Abstract

Abstract Summary Complex inguinal anatomy, mesh variety, surgeon's use of mesh, surgical technique preference made it inevitable to examine the recurrence of inguinal hernia. Unlike the literature, we examined the recurrence rates of a single experienced general surgeon using a single type of mesh, separately for laparoscopy and open surgery. Method Uniform mesh (ProgripTM self-fixating in open, Polipropilen mesh in laparoscopic) was applied. A total of 314 patients who underwent hernia surgery for the first time performed by a single expert general surgeon between 2013–2022 were included in the study. Demographic data, perioperative data, body mass indexes, co-morbidities and recurrence status were documented. Results The mean follow-up period was 75.2 months(3–158). Recurrence developed in a total of 24 patients(7.6%).
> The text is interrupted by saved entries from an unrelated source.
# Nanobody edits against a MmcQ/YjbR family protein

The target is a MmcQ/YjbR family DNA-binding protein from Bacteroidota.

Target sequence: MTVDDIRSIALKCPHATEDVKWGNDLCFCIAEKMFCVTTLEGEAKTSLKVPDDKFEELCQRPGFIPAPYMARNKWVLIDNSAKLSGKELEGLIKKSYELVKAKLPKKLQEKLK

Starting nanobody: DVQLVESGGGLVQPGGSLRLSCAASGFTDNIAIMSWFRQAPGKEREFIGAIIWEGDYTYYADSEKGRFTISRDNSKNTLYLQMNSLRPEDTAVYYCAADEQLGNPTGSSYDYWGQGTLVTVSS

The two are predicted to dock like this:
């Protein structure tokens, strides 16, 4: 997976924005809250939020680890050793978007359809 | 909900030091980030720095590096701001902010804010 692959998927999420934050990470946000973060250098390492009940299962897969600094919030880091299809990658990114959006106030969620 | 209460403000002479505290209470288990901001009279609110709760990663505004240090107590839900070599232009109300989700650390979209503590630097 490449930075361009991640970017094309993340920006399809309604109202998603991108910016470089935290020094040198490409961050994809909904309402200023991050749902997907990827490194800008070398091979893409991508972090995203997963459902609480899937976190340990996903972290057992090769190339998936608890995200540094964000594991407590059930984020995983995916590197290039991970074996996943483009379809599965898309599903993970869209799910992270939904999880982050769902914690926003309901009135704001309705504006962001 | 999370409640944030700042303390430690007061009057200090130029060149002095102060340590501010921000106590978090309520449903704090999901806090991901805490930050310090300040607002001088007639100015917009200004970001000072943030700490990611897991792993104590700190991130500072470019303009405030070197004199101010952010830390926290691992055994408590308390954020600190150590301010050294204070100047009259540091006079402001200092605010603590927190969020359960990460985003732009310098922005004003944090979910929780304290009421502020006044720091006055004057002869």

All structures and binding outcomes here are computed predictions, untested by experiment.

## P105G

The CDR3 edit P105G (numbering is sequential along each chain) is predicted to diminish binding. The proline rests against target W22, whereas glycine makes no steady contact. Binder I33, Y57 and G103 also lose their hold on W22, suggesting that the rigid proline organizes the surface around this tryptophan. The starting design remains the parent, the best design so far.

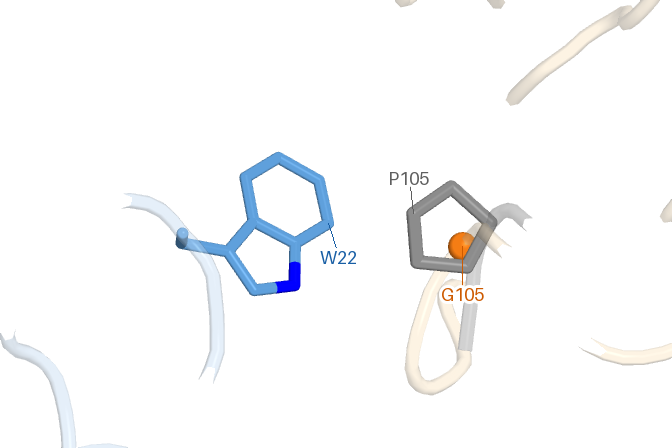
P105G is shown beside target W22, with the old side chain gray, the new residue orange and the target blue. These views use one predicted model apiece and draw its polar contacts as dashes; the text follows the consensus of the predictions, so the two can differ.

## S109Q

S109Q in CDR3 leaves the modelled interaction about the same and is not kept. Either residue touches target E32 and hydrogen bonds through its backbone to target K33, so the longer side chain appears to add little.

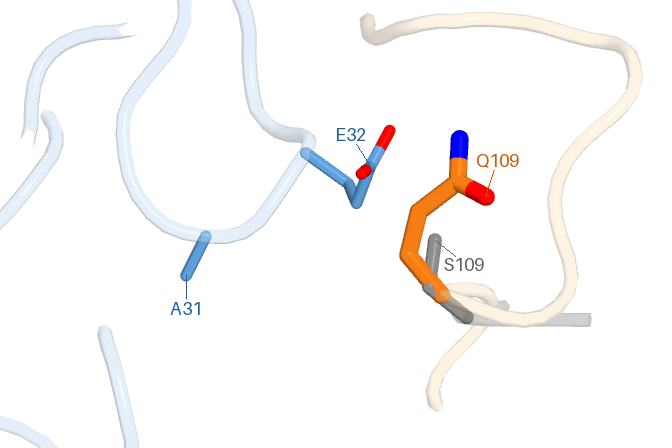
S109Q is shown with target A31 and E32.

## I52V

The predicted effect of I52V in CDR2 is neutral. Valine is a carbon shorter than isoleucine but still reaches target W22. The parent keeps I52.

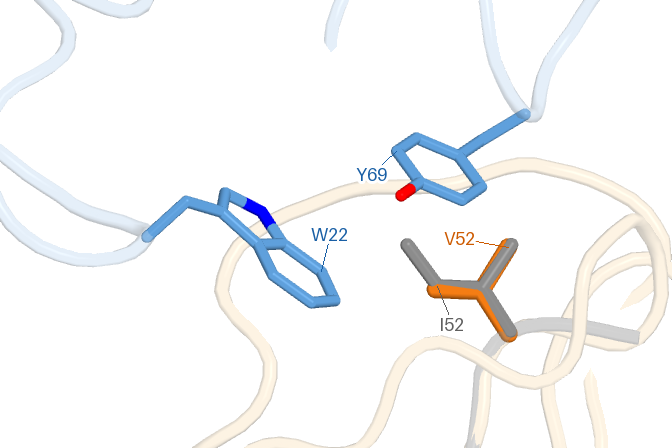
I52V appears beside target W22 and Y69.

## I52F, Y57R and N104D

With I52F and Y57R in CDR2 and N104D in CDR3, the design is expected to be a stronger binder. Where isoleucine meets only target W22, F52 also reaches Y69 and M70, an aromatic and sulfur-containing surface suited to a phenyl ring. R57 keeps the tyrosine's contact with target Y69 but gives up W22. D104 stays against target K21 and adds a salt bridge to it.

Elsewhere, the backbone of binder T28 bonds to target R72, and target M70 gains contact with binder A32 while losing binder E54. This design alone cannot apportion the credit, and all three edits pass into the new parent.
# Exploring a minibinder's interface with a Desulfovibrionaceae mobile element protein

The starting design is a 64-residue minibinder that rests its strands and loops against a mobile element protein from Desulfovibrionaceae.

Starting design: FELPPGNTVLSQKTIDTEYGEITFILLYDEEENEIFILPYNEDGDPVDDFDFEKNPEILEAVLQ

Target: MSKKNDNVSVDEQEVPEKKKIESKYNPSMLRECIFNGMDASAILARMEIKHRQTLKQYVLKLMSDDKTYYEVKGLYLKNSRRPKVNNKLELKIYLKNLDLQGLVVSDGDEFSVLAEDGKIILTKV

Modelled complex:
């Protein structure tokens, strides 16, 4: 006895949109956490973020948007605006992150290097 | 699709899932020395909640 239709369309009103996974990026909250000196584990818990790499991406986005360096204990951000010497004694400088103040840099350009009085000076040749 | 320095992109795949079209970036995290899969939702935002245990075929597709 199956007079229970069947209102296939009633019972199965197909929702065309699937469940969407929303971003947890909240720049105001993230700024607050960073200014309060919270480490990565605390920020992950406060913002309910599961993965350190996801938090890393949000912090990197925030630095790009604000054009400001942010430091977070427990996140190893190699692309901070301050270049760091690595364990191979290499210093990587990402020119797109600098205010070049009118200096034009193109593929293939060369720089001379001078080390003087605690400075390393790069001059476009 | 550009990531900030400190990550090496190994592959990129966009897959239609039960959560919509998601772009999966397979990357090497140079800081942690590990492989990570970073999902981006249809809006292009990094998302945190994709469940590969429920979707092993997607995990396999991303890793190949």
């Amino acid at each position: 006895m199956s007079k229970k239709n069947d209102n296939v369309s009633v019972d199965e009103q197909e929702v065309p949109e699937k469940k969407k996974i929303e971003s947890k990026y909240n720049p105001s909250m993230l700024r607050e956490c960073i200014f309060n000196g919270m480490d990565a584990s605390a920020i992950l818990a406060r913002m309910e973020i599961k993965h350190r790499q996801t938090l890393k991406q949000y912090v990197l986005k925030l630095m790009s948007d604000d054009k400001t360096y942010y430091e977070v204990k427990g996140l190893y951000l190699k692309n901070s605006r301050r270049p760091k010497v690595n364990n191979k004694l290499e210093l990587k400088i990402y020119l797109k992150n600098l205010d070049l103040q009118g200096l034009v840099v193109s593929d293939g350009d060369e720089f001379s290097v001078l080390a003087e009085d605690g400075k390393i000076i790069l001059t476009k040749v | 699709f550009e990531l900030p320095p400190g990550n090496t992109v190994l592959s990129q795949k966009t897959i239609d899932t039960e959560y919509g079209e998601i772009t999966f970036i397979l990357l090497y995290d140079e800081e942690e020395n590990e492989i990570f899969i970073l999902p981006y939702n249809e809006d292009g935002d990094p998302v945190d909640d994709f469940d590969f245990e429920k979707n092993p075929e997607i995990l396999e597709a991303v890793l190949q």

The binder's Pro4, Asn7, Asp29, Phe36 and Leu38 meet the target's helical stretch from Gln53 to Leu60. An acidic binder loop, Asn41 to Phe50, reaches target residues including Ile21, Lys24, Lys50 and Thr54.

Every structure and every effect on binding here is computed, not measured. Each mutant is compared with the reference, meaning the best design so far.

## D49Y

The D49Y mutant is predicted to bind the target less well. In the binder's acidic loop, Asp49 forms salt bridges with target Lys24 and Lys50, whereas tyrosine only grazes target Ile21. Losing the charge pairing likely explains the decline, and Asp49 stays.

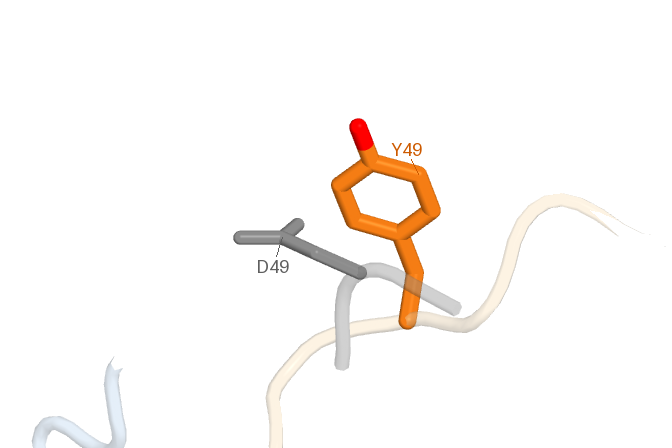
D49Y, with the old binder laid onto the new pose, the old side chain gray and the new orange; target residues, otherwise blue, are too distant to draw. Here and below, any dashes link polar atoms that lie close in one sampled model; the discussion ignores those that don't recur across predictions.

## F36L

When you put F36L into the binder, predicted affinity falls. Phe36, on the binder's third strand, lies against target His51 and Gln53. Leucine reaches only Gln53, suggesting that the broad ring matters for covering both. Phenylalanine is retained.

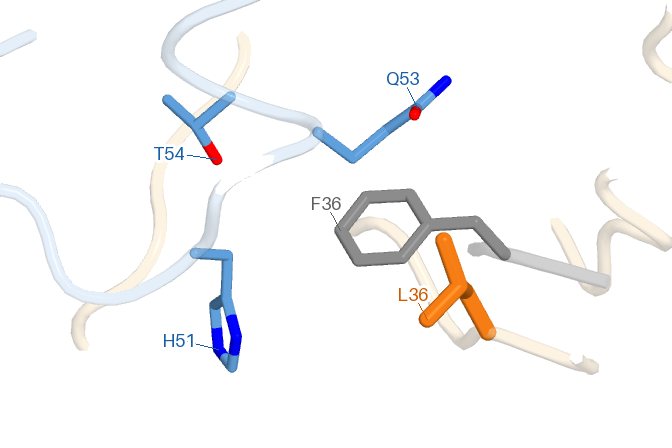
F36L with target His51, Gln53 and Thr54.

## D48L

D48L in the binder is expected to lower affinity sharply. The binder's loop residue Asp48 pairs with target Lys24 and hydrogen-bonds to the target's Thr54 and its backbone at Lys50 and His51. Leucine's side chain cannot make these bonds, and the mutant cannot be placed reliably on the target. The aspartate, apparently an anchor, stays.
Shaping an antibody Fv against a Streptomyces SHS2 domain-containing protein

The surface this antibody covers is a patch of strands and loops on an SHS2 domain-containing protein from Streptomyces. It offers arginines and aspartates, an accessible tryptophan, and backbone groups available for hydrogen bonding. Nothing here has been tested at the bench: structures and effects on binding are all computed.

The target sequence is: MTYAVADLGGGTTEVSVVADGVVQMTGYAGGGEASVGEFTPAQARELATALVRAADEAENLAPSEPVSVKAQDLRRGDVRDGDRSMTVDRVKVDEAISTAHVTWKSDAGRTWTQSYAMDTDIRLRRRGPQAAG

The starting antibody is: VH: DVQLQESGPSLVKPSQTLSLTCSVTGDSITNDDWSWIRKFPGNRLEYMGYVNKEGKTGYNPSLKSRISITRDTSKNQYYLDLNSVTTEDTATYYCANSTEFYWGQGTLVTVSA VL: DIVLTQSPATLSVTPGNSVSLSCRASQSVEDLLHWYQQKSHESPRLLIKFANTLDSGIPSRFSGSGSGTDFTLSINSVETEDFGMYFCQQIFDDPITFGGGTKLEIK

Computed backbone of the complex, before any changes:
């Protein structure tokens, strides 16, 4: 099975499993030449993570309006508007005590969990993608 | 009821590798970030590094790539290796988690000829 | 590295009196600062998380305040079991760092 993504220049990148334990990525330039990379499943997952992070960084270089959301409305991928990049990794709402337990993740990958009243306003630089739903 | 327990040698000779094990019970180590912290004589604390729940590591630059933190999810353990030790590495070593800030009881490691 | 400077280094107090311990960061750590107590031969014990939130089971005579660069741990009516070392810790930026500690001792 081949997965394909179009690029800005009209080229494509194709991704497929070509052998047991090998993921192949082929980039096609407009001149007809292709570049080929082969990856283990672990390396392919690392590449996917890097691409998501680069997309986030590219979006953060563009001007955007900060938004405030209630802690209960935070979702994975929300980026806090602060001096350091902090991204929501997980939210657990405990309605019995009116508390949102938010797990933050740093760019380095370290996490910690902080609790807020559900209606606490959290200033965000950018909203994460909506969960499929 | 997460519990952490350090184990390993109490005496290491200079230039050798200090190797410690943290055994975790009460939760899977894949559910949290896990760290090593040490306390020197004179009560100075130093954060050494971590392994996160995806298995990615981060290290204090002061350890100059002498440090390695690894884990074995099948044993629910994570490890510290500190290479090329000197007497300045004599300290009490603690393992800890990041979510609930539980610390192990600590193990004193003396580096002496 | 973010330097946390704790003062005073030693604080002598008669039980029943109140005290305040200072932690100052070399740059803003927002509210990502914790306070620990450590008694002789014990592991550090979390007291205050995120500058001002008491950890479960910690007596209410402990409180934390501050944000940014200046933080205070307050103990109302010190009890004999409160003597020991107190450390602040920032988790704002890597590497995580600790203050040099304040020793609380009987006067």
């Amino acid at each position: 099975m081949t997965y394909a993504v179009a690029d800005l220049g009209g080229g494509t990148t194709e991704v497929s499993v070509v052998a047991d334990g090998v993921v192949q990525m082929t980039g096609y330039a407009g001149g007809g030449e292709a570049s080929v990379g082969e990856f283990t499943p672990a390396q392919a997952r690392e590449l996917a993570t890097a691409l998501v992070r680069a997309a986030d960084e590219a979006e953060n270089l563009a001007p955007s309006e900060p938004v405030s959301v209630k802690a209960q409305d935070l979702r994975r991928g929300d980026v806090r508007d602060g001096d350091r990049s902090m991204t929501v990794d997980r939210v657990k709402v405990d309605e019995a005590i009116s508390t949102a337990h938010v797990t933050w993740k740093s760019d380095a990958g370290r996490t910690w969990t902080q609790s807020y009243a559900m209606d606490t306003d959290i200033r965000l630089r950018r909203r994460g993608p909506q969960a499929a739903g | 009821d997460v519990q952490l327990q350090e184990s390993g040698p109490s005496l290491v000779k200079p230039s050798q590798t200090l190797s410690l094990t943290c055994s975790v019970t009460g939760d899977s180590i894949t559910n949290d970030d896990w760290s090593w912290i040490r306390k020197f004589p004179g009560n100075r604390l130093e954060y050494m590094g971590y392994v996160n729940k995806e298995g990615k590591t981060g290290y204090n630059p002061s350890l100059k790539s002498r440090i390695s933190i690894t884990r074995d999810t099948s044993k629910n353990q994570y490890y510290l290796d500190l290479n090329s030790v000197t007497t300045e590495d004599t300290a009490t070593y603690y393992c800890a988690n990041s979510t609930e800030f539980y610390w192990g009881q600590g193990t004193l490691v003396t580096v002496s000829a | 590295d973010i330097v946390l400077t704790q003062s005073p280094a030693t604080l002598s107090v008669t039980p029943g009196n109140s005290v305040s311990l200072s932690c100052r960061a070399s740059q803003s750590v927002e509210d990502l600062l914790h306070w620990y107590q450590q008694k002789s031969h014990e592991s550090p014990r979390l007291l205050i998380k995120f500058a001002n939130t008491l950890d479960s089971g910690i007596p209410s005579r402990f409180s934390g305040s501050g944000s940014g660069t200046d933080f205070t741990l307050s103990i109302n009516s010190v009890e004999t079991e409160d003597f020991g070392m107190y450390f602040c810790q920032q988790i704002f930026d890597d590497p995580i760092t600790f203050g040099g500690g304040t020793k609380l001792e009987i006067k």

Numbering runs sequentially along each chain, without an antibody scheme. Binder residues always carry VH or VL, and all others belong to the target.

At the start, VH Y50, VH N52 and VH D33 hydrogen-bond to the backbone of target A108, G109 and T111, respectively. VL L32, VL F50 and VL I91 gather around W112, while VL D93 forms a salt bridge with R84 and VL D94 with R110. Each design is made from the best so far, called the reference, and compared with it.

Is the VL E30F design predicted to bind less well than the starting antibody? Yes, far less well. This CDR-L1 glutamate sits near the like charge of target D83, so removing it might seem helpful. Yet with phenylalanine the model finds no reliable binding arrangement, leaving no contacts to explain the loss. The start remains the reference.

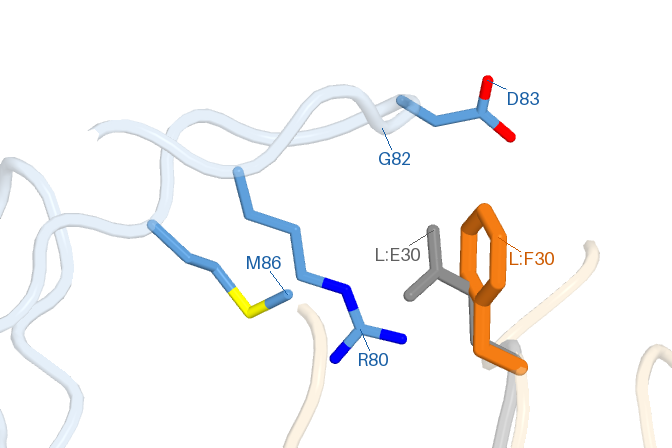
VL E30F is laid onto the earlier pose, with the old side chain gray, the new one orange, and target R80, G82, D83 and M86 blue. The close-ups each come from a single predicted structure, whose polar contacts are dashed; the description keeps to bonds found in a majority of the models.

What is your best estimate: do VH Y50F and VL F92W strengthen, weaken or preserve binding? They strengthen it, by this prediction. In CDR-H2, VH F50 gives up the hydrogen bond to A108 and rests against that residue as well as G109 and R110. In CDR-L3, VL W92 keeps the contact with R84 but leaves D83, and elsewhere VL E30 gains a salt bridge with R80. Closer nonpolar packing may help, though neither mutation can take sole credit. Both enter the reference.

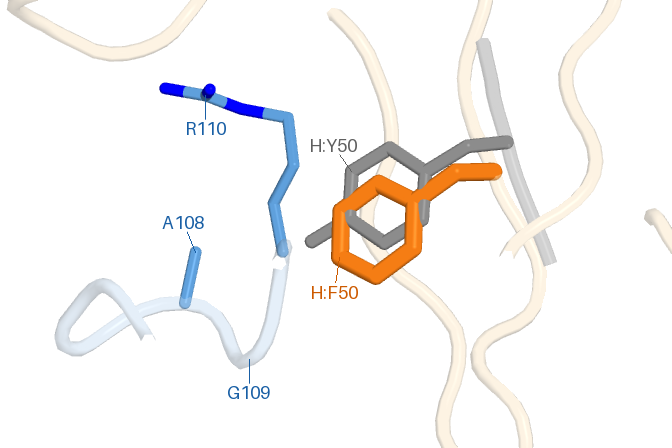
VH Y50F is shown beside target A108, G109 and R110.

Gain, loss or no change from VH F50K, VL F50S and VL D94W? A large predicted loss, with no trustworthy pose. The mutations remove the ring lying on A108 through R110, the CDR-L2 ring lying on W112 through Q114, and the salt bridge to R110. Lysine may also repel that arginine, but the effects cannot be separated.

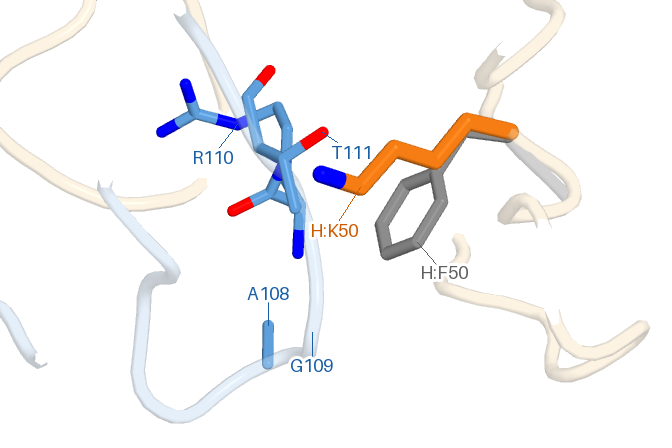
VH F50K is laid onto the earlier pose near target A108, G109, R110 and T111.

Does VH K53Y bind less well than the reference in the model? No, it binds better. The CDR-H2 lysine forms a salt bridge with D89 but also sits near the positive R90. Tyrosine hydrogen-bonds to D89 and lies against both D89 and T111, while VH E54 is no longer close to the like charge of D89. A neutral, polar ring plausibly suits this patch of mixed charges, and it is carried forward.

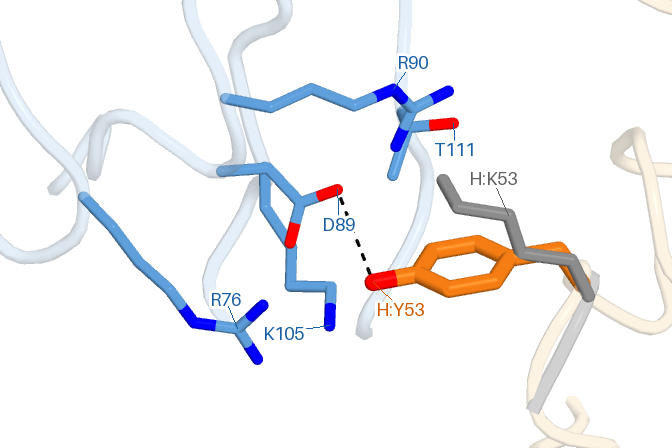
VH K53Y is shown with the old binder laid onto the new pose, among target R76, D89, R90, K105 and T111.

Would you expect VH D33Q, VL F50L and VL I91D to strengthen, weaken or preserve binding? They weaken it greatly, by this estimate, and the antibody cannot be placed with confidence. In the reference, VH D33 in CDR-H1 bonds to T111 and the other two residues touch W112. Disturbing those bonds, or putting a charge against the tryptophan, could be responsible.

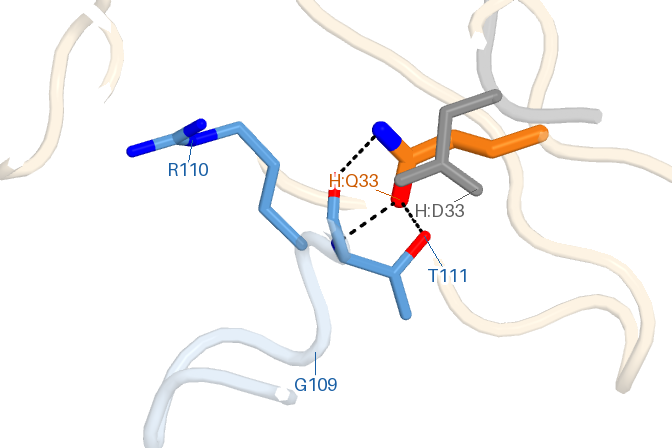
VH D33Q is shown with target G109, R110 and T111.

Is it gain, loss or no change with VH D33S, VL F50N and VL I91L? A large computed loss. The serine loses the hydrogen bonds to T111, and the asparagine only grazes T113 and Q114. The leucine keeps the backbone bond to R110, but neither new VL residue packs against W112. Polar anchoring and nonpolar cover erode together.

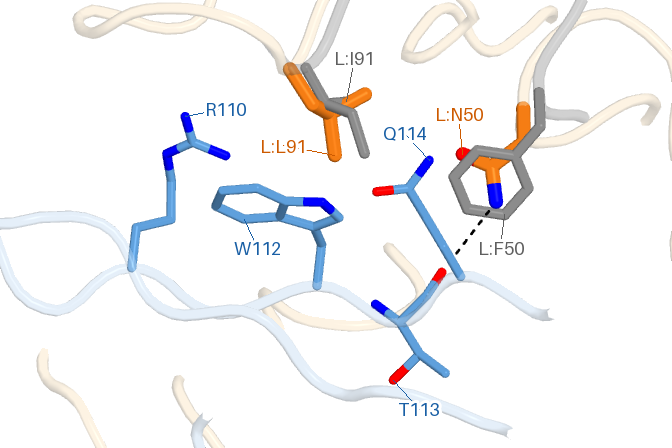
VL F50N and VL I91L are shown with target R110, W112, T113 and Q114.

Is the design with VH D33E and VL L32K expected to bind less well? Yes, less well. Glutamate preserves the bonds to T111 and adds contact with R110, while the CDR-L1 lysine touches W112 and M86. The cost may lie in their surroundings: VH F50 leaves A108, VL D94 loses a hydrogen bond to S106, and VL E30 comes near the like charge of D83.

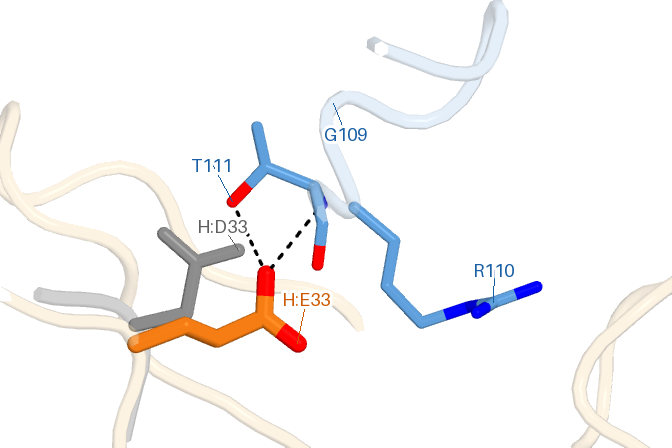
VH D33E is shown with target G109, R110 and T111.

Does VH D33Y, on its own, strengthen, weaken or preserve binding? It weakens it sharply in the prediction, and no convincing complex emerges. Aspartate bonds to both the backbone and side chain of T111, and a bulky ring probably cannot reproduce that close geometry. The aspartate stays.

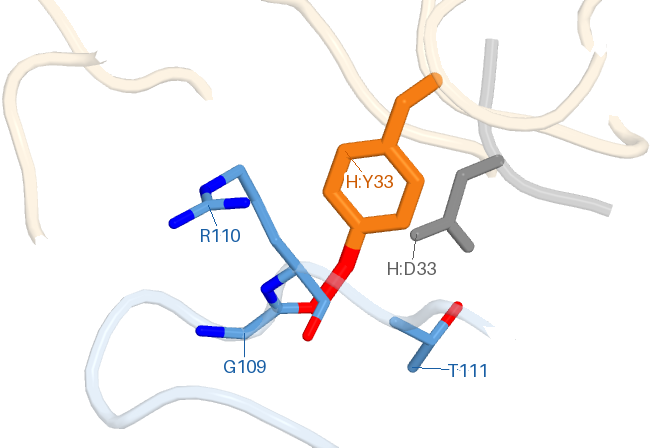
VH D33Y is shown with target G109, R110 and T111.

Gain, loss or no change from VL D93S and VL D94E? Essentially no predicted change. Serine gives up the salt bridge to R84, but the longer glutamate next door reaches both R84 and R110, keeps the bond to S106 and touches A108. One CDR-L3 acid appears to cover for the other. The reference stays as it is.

Recurrence developed in 14 patients(7.3%) who underwent open hernia repair, while recurrence was found in 10(8.2%) of laparoscopic repairs(p=0.77). Diabetes mellitus was diagnosed in 8 patients(33.3%) in the group with recurrence, while diabetes was diagnosed in 14 patients(4.8%) in the group without recurrence(p<0.001). While there was cardiovascular disease in 16 patients(66.7%) in the group with recurrence, cardiovascular disease was observed in 99 patients(34.1%) in the group without recurrence(p=0.001). Discussion Recurrence rates after inguinal hernia repair were found to be compatible with the literature. We found that all patients with recurrence had high ASA scores, heavy lifting, chronic constipation, diabetes mellitus, and cardiovascular disease problems. Especially if we take into account the early return to work in the post-operative period, it doesn't seem easy to reduce the recurrence rate, which is dependent on many factors.